**What the exercise asks**
Repeat, without any change, the entries presented below.

**Data provided**
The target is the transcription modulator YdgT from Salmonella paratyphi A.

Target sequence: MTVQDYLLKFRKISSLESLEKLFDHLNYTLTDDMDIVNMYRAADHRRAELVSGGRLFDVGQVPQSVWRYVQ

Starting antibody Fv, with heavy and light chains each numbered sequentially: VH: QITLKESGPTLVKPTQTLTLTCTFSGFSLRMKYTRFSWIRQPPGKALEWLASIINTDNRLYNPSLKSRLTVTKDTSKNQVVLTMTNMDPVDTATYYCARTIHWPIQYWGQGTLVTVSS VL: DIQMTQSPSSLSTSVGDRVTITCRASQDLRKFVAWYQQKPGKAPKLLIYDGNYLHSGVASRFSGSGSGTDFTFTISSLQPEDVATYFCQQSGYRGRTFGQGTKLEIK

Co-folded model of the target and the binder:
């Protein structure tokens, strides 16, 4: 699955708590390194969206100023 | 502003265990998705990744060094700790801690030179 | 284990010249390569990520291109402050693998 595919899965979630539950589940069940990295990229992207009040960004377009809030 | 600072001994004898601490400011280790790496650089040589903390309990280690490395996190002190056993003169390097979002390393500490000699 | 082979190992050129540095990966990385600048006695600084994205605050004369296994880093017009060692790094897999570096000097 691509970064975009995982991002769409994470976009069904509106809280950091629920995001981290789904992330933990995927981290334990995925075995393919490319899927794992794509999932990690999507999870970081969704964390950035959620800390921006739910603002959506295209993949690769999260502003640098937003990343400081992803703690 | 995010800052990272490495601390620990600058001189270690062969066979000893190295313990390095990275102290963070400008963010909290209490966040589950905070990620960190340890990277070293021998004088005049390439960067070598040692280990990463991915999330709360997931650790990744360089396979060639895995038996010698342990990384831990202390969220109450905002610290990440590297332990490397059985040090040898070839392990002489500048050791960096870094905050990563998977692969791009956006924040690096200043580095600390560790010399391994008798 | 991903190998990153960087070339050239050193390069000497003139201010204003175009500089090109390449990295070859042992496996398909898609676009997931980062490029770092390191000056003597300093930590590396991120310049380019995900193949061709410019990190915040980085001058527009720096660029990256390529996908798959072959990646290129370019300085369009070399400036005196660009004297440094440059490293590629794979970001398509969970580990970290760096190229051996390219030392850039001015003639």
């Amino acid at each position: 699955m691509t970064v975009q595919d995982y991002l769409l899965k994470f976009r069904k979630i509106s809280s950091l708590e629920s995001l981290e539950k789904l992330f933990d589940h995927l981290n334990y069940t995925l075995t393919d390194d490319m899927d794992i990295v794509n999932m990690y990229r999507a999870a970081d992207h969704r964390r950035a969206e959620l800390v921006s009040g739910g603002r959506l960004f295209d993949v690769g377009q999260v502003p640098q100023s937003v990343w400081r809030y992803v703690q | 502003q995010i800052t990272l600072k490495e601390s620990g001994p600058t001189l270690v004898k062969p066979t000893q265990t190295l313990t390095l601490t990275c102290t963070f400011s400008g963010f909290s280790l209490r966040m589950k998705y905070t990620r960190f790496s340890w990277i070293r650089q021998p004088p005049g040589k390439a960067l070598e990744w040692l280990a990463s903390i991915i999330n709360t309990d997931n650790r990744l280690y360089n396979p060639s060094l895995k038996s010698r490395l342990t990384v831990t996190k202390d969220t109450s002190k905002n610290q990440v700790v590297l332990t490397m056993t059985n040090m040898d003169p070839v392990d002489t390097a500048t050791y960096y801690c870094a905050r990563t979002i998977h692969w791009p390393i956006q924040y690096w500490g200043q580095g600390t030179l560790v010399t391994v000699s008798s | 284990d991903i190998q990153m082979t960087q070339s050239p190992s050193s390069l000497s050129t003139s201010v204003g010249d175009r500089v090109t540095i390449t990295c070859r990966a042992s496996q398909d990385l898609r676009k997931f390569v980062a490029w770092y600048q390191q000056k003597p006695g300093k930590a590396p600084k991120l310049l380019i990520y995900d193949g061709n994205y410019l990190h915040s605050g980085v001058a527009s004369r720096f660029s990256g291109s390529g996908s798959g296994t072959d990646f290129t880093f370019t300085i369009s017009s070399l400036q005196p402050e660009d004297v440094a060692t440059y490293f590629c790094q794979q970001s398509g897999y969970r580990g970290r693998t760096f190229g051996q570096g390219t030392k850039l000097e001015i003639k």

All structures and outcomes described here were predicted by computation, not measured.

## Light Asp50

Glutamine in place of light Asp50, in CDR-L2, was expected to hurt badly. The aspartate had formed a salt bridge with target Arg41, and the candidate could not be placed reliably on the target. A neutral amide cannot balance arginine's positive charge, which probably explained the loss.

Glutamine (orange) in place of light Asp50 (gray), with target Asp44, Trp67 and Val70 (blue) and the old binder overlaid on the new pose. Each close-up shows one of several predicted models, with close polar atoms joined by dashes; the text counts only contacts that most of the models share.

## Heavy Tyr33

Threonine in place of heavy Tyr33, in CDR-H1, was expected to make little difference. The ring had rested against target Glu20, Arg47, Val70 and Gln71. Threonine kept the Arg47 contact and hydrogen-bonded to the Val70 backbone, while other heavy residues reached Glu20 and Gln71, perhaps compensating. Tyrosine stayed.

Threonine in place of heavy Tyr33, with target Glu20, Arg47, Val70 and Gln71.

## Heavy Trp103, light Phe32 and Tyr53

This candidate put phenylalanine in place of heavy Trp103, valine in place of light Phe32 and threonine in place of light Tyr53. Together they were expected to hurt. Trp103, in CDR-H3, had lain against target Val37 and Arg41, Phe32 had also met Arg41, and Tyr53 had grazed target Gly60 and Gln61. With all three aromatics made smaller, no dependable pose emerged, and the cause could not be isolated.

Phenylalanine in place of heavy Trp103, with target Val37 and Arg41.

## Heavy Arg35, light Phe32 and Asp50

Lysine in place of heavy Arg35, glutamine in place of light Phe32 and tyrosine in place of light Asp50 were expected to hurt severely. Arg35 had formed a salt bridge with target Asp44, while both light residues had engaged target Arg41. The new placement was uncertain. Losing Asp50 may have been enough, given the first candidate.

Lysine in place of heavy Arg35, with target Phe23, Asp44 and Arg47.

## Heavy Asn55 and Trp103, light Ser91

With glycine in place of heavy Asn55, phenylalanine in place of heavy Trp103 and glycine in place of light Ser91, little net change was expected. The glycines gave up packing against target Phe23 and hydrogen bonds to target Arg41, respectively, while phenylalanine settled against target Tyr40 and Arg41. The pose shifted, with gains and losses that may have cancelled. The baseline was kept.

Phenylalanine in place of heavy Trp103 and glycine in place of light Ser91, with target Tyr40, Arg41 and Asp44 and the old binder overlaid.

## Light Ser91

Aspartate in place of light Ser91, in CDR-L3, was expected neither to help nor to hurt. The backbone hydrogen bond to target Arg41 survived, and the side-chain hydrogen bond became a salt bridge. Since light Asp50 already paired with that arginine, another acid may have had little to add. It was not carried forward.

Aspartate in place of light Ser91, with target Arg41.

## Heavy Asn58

**Task result**
The target is the transcription modulator YdgT from Salmonella paratyphi A.

Target sequence: MTVQDYLLKFRKISSLESLEKLFDHLNYTLTDDMDIVNMYRAADHRRAELVSGGRLFDVGQVPQSVWRYVQ

Starting antibody Fv, with heavy and light chains each numbered sequentially: VH: QITLKESGPTLVKPTQTLTLTCTFSGFSLRMKYTRFSWIRQPPGKALEWLASIINTDNRLYNPSLKSRLTVTKDTSKNQVVLTMTNMDPVDTATYYCARTIHWPIQYWGQGTLVTVSS VL: DIQMTQSPSSLSTSVGDRVTITCRASQDLRKFVAWYQQKPGKAPKLLIYDGNYLHSGVASRFSGSGSGTDFTFTISSLQPEDVATYFCQQSGYRGRTFGQGTKLEIK

Co-folded model of the target and the binder:
């Protein structure tokens, strides 16, 4: 699955708590390194969206100023 | 502003265990998705990744060094700790801690030179 | 284990010249390569990520291109402050693998 595919899965979630539950589940069940990295990229992207009040960004377009809030 | 600072001994004898601490400011280790790496650089040589903390309990280690490395996190002190056993003169390097979002390393500490000699 | 082979190992050129540095990966990385600048006695600084994205605050004369296994880093017009060692790094897999570096000097 691509970064975009995982991002769409994470976009069904509106809280950091629920995001981290789904992330933990995927981290334990995925075995393919490319899927794992794509999932990690999507999870970081969704964390950035959620800390921006739910603002959506295209993949690769999260502003640098937003990343400081992803703690 | 995010800052990272490495601390620990600058001189270690062969066979000893190295313990390095990275102290963070400008963010909290209490966040589950905070990620960190340890990277070293021998004088005049390439960067070598040692280990990463991915999330709360997931650790990744360089396979060639895995038996010698342990990384831990202390969220109450905002610290990440590297332990490397059985040090040898070839392990002489500048050791960096870094905050990563998977692969791009956006924040690096200043580095600390560790010399391994008798 | 991903190998990153960087070339050239050193390069000497003139201010204003175009500089090109390449990295070859042992496996398909898609676009997931980062490029770092390191000056003597300093930590590396991120310049380019995900193949061709410019990190915040980085001058527009720096660029990256390529996908798959072959990646290129370019300085369009070399400036005196660009004297440094440059490293590629794979970001398509969970580990970290760096190229051996390219030392850039001015003639």
């Amino acid at each position: 699955m691509t970064v975009q595919d995982y991002l769409l899965k994470f976009r069904k979630i509106s809280s950091l708590e629920s995001l981290e539950k789904l992330f933990d589940h995927l981290n334990y069940t995925l075995t393919d390194d490319m899927d794992i990295v794509n999932m990690y990229r999507a999870a970081d992207h969704r964390r950035a969206e959620l800390v921006s009040g739910g603002r959506l960004f295209d993949v690769g377009q999260v502003p640098q100023s937003v990343w400081r809030y992803v703690q | 502003q995010i800052t990272l600072k490495e601390s620990g001994p600058t001189l270690v004898k062969p066979t000893q265990t190295l313990t390095l601490t990275c102290t963070f400011s400008g963010f909290s280790l209490r966040m589950k998705y905070t990620r960190f790496s340890w990277i070293r650089q021998p004088p005049g040589k390439a960067l070598e990744w040692l280990a990463s903390i991915i999330n709360t309990d997931n650790r990744l280690y360089n396979p060639s060094l895995k038996s010698r490395l342990t990384v831990t996190k202390d969220t109450s002190k905002n610290q990440v700790v590297l332990t490397m056993t059985n040090m040898d003169p070839v392990d002489t390097a500048t050791y960096y801690c870094a905050r990563t979002i998977h692969w791009p390393i956006q924040y690096w500490g200043q580095g600390t030179l560790v010399t391994v000699s008798s | 284990d991903i190998q990153m082979t960087q070339s050239p190992s050193s390069l000497s050129t003139s201010v204003g010249d175009r500089v090109t540095i390449t990295c070859r990966a042992s496996q398909d990385l898609r676009k997931f390569v980062a490029w770092y600048q390191q000056k003597p006695g300093k930590a590396p600084k991120l310049l380019i990520y995900d193949g061709n994205y410019l990190h915040s605050g980085v001058a527009s004369r720096f660029s990256g291109s390529g996908s798959g296994t072959d990646f290129t880093f370019t300085i369009s017009s070399l400036q005196p402050e660009d004297v440094a060692t440059y490293f590629c790094q794979q970001s398509g897999y969970r580990g970290r693998t760096f190229g051996q570096g390219t030392k850039l000097e001015i003639k």

All structures and outcomes described here were predicted by computation, not measured.

## Light Asp50

Glutamine in place of light Asp50, in CDR-L2, was expected to hurt badly. The aspartate had formed a salt bridge with target Arg41, and the candidate could not be placed reliably on the target. A neutral amide cannot balance arginine's positive charge, which probably explained the loss.

Glutamine (orange) in place of light Asp50 (gray), with target Asp44, Trp67 and Val70 (blue) and the old binder overlaid on the new pose. Each close-up shows one of several predicted models, with close polar atoms joined by dashes; the text counts only contacts that most of the models share.

## Heavy Tyr33

Threonine in place of heavy Tyr33, in CDR-H1, was expected to make little difference. The ring had rested against target Glu20, Arg47, Val70 and Gln71. Threonine kept the Arg47 contact and hydrogen-bonded to the Val70 backbone, while other heavy residues reached Glu20 and Gln71, perhaps compensating. Tyrosine stayed.

Threonine in place of heavy Tyr33, with target Glu20, Arg47, Val70 and Gln71.

## Heavy Trp103, light Phe32 and Tyr53

This candidate put phenylalanine in place of heavy Trp103, valine in place of light Phe32 and threonine in place of light Tyr53. Together they were expected to hurt. Trp103, in CDR-H3, had lain against target Val37 and Arg41, Phe32 had also met Arg41, and Tyr53 had grazed target Gly60 and Gln61. With all three aromatics made smaller, no dependable pose emerged, and the cause could not be isolated.

Phenylalanine in place of heavy Trp103, with target Val37 and Arg41.

## Heavy Arg35, light Phe32 and Asp50

Lysine in place of heavy Arg35, glutamine in place of light Phe32 and tyrosine in place of light Asp50 were expected to hurt severely. Arg35 had formed a salt bridge with target Asp44, while both light residues had engaged target Arg41. The new placement was uncertain. Losing Asp50 may have been enough, given the first candidate.

Lysine in place of heavy Arg35, with target Phe23, Asp44 and Arg47.

## Heavy Asn55 and Trp103, light Ser91

With glycine in place of heavy Asn55, phenylalanine in place of heavy Trp103 and glycine in place of light Ser91, little net change was expected. The glycines gave up packing against target Phe23 and hydrogen bonds to target Arg41, respectively, while phenylalanine settled against target Tyr40 and Arg41. The pose shifted, with gains and losses that may have cancelled. The baseline was kept.

Phenylalanine in place of heavy Trp103 and glycine in place of light Ser91, with target Tyr40, Arg41 and Asp44 and the old binder overlaid.

## Light Ser91

Aspartate in place of light Ser91, in CDR-L3, was expected neither to help nor to hurt. The backbone hydrogen bond to target Arg41 survived, and the side-chain hydrogen bond became a salt bridge. Since light Asp50 already paired with that arginine, another acid may have had little to add. It was not carried forward.

Aspartate in place of light Ser91, with target Arg41.

## Heavy Asn58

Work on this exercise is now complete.